Scientific classification
- Kingdom: Animalia
- Phylum: Arthropoda
- Class: Insecta
- Order: Lepidoptera
- Family: Lecithoceridae
- Genus: Lecithocera
- Species: L. sobria
- Binomial name: Lecithocera sobria (Meyrick, 1904)
- Synonyms: Macrotona sobria Meyrick, 1904;

= Lecithocera sobria =

- Authority: (Meyrick, 1904)
- Synonyms: Macrotona sobria Meyrick, 1904

Species of moth in the genus Lecithocera

Lecithocera sobria is a moth in the family Lecithoceridae. It was described by Edward Meyrick in 1904. It is found in Australia, where it has been recorded from New South Wales.
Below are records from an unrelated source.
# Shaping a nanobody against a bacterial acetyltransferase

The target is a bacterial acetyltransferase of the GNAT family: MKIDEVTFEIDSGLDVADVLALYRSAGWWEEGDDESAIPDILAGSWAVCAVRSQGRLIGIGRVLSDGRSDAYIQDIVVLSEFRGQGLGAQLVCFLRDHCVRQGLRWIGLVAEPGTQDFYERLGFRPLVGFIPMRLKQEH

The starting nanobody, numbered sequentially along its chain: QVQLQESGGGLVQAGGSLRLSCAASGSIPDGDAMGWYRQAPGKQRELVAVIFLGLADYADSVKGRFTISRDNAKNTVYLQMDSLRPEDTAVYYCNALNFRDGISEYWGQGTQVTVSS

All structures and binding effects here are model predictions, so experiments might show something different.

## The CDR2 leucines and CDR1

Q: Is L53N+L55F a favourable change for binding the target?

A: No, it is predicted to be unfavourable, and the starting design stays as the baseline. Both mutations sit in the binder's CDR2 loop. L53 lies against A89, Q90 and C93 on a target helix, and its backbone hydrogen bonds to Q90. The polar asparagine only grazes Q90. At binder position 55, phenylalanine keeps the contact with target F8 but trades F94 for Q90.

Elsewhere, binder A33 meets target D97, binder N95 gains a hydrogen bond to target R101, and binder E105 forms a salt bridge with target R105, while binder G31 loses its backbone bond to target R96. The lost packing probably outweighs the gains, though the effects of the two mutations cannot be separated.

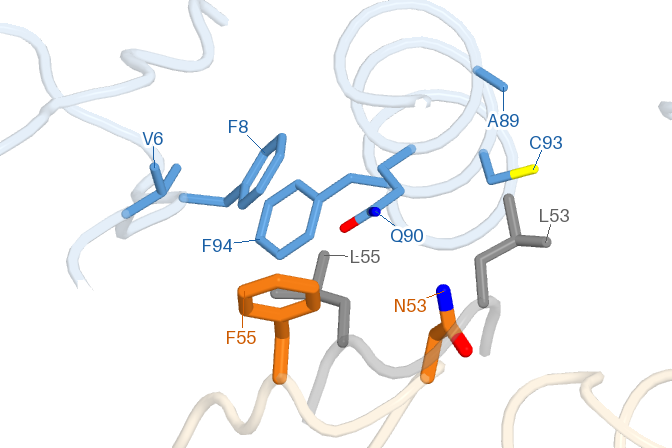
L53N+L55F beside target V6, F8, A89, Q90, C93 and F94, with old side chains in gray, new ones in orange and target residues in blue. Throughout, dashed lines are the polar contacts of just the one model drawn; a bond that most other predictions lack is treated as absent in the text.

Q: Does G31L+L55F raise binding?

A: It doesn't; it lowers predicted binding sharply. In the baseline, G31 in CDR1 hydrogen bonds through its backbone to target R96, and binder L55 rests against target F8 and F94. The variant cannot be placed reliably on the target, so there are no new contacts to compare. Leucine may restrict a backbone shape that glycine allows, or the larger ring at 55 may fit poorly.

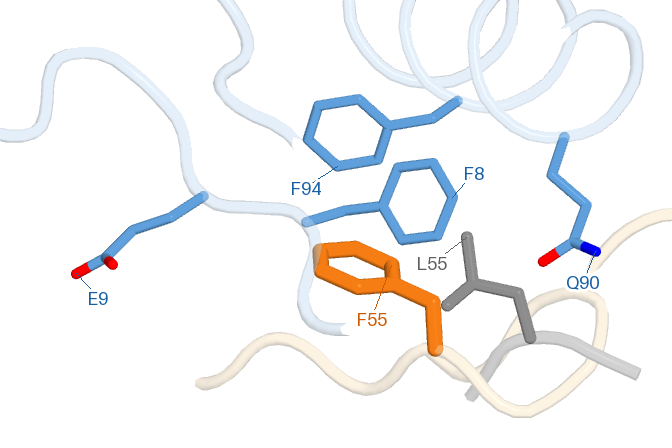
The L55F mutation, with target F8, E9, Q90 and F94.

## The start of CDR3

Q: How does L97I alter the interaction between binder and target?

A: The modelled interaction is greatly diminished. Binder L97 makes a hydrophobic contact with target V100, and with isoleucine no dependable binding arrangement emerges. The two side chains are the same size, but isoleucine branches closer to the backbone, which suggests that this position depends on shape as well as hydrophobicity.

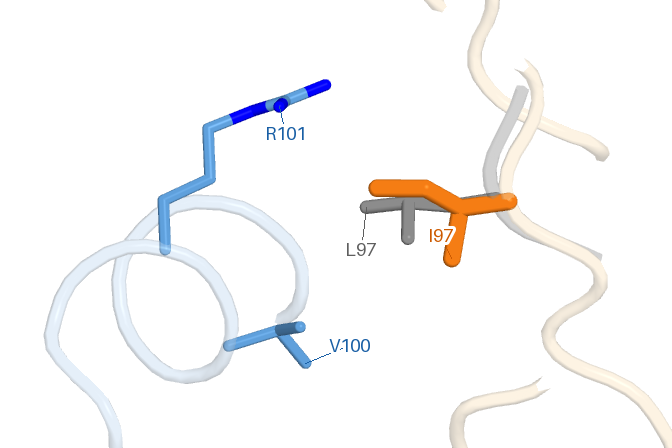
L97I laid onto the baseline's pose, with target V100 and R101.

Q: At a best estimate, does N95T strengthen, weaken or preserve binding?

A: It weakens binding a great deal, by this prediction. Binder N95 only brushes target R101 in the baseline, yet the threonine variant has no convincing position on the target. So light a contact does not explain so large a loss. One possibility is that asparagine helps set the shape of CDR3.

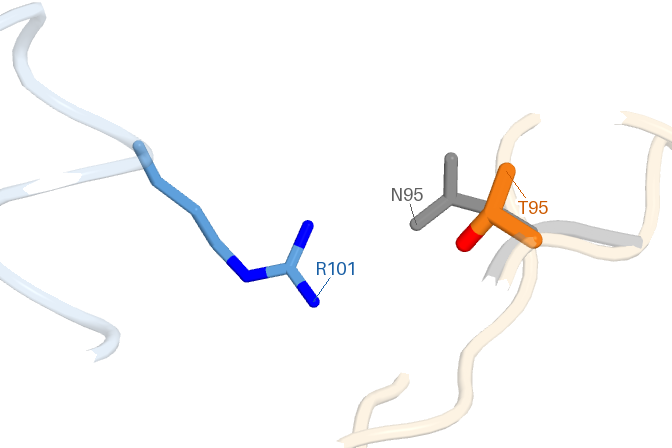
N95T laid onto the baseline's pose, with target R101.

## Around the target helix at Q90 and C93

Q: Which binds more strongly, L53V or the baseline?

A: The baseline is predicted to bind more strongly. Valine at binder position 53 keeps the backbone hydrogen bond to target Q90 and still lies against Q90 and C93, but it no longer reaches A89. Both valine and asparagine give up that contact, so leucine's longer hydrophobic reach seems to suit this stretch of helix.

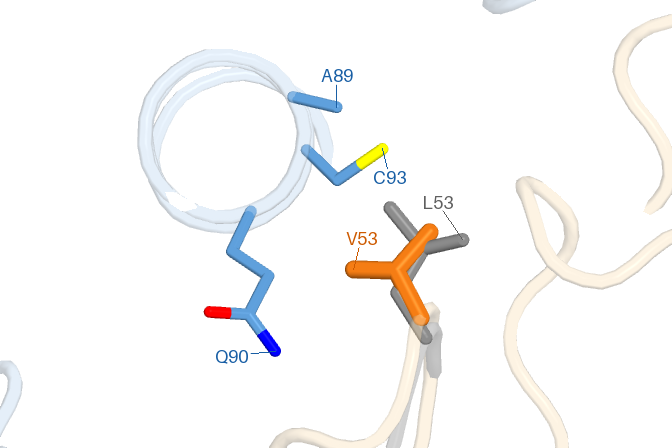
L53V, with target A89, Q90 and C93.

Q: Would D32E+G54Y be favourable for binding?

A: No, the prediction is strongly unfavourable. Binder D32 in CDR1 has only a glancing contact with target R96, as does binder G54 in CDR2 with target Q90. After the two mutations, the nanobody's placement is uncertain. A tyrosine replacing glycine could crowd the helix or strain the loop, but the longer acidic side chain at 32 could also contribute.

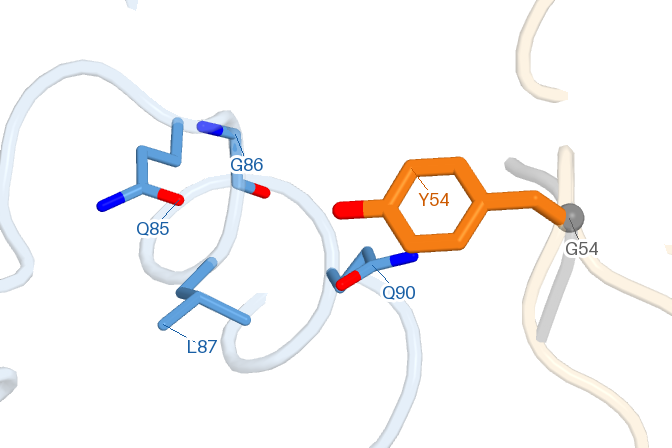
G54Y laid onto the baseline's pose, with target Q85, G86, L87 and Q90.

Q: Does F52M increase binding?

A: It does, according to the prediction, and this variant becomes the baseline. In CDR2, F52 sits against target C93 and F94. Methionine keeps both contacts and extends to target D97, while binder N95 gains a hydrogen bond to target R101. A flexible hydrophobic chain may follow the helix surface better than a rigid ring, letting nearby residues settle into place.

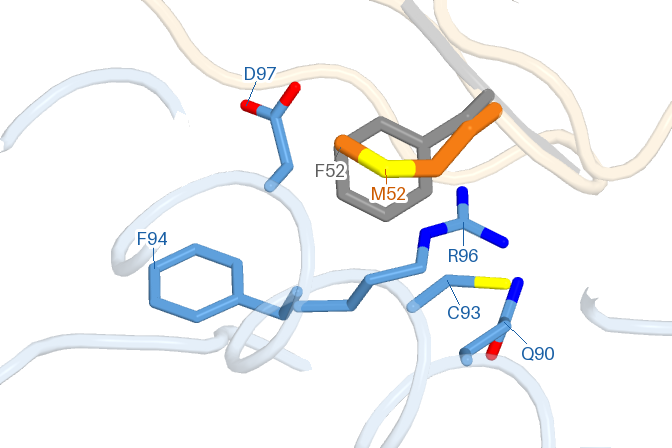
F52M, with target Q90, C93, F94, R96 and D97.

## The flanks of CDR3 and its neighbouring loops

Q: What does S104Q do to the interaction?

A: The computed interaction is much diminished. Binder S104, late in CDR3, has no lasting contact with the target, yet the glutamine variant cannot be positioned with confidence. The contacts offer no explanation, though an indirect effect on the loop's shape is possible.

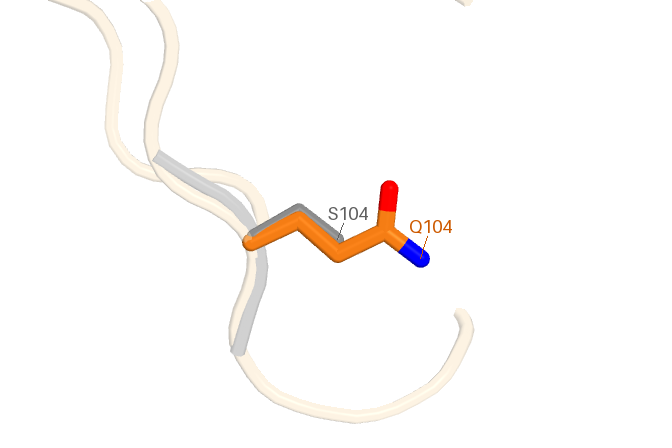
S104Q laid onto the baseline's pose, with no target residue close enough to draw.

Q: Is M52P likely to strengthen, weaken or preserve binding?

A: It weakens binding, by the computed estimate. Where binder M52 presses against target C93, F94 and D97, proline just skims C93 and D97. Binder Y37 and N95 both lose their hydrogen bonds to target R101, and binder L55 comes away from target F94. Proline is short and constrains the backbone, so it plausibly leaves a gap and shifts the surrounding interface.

The wingspan is 16–19 mm. The forewings are brown, densely irrorated (sprinkled) with whitish points, with some scattered black scales. The stigmata are represented by round spots of dark fuscous or blackish suffusion, often very indefinite, the plical sometimes obsolete, slightly beyond the first discal, the second discal larger and usually better marked, often with an adjacent whitish-ochreous spot beneath it. There is usually a dark fuscous costal suffusion above this. The hindwings are grey or dark grey.